What the task asks.
Once you find the line with "F32Y, in CDR1, was" in the listing below, set down exactly every line from it through the line with "The prediction put", but no pictures.

Available records.
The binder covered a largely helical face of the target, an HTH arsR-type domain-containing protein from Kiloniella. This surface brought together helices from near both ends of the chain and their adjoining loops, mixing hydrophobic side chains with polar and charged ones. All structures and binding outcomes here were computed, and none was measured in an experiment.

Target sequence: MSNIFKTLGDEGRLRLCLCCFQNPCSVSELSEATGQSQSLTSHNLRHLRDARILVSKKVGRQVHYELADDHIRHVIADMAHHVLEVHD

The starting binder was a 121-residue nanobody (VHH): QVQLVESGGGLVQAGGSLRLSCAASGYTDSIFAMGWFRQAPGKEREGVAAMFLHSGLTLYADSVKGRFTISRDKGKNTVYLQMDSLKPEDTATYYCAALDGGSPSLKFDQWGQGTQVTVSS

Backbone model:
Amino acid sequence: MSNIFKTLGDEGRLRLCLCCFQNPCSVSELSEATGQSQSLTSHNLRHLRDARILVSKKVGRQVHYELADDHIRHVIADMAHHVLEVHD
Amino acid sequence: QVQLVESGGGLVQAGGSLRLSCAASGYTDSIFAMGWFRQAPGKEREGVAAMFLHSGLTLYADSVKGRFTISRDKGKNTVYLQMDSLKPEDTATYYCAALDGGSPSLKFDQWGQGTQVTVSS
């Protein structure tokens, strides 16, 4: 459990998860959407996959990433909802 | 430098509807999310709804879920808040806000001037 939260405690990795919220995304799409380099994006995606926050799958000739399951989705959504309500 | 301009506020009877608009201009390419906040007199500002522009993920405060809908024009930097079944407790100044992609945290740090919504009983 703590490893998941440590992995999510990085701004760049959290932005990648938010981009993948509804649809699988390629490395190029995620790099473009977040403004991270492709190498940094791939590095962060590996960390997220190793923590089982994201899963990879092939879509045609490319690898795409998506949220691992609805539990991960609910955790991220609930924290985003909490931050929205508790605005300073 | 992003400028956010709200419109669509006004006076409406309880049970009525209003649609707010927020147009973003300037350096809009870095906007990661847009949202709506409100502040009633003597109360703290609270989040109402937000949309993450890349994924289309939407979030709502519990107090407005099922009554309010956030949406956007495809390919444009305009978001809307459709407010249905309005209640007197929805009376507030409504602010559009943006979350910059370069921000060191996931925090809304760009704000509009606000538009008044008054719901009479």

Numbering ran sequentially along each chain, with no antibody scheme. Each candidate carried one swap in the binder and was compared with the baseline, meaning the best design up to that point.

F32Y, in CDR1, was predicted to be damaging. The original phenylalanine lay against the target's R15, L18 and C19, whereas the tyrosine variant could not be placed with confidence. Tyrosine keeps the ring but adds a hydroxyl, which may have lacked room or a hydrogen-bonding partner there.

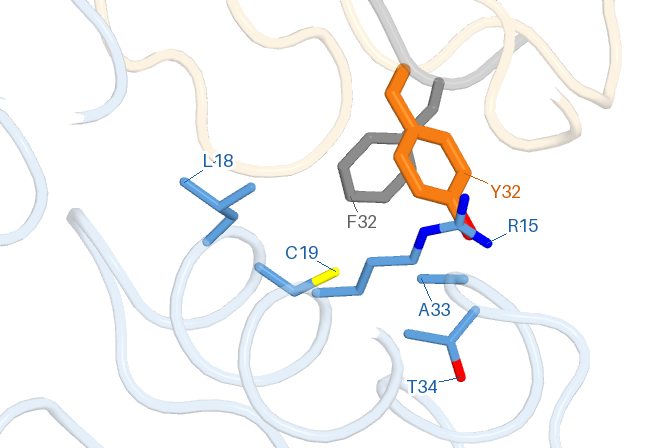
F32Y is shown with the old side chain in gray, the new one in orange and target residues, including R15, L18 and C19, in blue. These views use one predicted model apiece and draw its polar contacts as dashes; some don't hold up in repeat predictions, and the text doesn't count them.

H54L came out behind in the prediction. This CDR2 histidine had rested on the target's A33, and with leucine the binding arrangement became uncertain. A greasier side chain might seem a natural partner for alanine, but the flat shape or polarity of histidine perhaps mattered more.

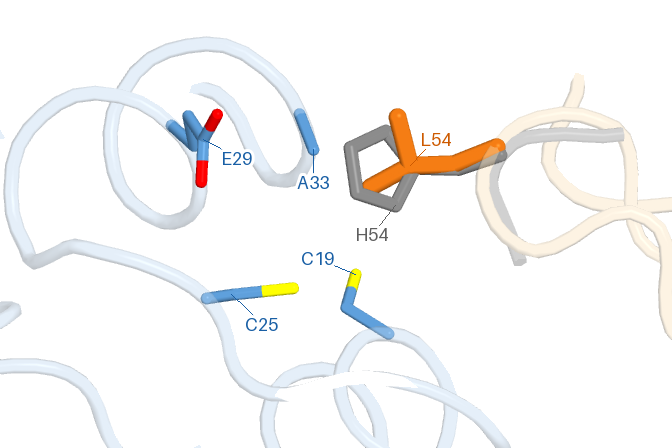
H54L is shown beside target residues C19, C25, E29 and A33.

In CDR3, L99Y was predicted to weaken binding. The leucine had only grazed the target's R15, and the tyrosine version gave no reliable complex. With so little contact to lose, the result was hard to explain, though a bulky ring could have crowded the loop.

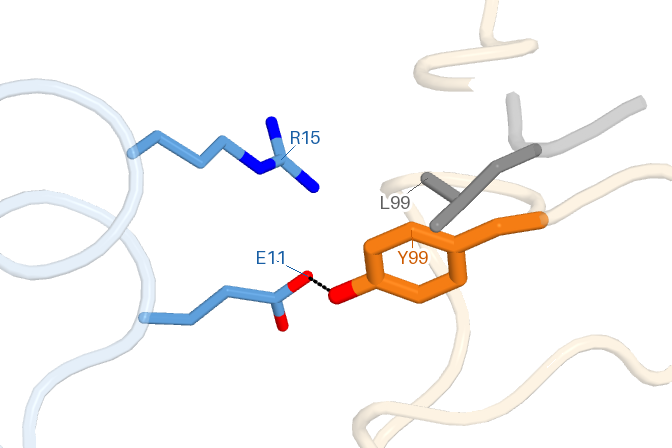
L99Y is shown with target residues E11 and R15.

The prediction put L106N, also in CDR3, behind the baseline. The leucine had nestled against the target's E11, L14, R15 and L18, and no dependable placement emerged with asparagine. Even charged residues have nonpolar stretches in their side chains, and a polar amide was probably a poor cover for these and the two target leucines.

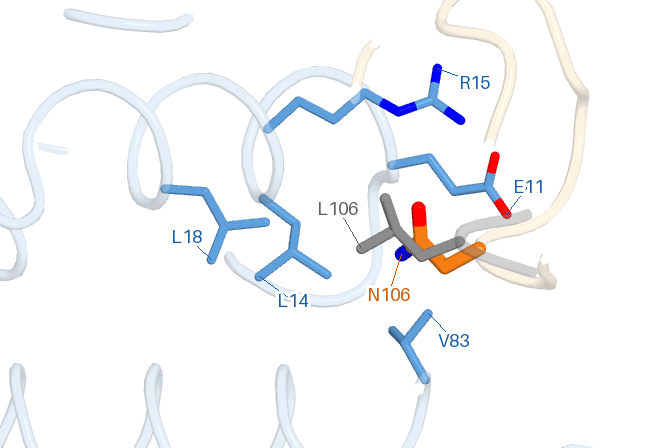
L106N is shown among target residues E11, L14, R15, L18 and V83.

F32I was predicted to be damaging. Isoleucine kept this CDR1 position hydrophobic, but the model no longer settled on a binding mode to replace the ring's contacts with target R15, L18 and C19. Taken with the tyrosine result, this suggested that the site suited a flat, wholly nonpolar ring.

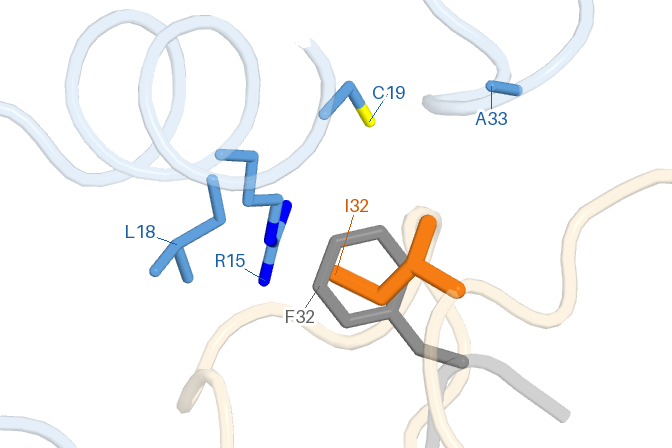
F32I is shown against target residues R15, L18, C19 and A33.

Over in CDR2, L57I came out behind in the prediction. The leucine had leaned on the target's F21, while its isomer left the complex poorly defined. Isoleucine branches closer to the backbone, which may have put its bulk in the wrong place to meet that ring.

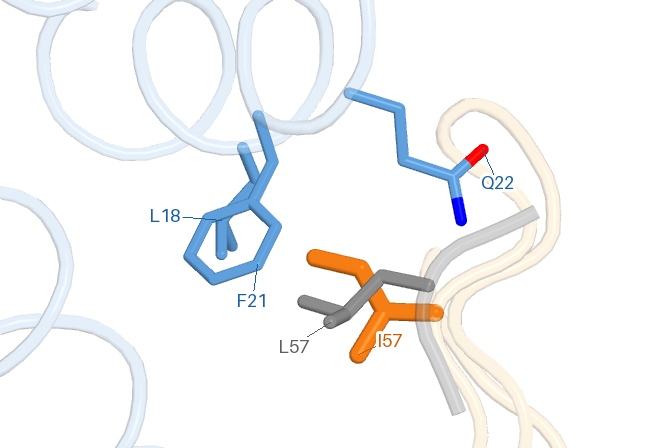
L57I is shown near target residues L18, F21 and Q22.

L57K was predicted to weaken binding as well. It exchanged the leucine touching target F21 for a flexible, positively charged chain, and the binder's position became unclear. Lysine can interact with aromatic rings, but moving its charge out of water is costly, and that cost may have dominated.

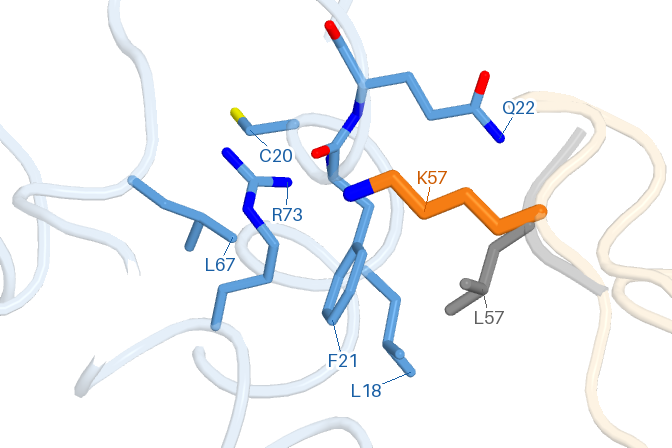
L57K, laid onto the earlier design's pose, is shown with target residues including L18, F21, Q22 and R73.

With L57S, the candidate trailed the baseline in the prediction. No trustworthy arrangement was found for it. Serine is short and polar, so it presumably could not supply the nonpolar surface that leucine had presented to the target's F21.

Problem solution.
F32Y, in CDR1, was predicted to be damaging. The original phenylalanine lay against the target's R15, L18 and C19, whereas the tyrosine variant could not be placed with confidence. Tyrosine keeps the ring but adds a hydroxyl, which may have lacked room or a hydrogen-bonding partner there.

F32Y is shown with the old side chain in gray, the new one in orange and target residues, including R15, L18 and C19, in blue. These views use one predicted model apiece and draw its polar contacts as dashes; some don't hold up in repeat predictions, and the text doesn't count them.

H54L came out behind in the prediction. This CDR2 histidine had rested on the target's A33, and with leucine the binding arrangement became uncertain. A greasier side chain might seem a natural partner for alanine, but the flat shape or polarity of histidine perhaps mattered more.

H54L is shown beside target residues C19, C25, E29 and A33.

In CDR3, L99Y was predicted to weaken binding. The leucine had only grazed the target's R15, and the tyrosine version gave no reliable complex. With so little contact to lose, the result was hard to explain, though a bulky ring could have crowded the loop.

L99Y is shown with target residues E11 and R15.

The prediction put L106N, also in CDR3, behind the baseline. The leucine had nestled against the target's E11, L14, R15 and L18, and no dependable placement emerged with asparagine. Even charged residues have nonpolar stretches in their side chains, and a polar amide was probably a poor cover for these and the two target leucines.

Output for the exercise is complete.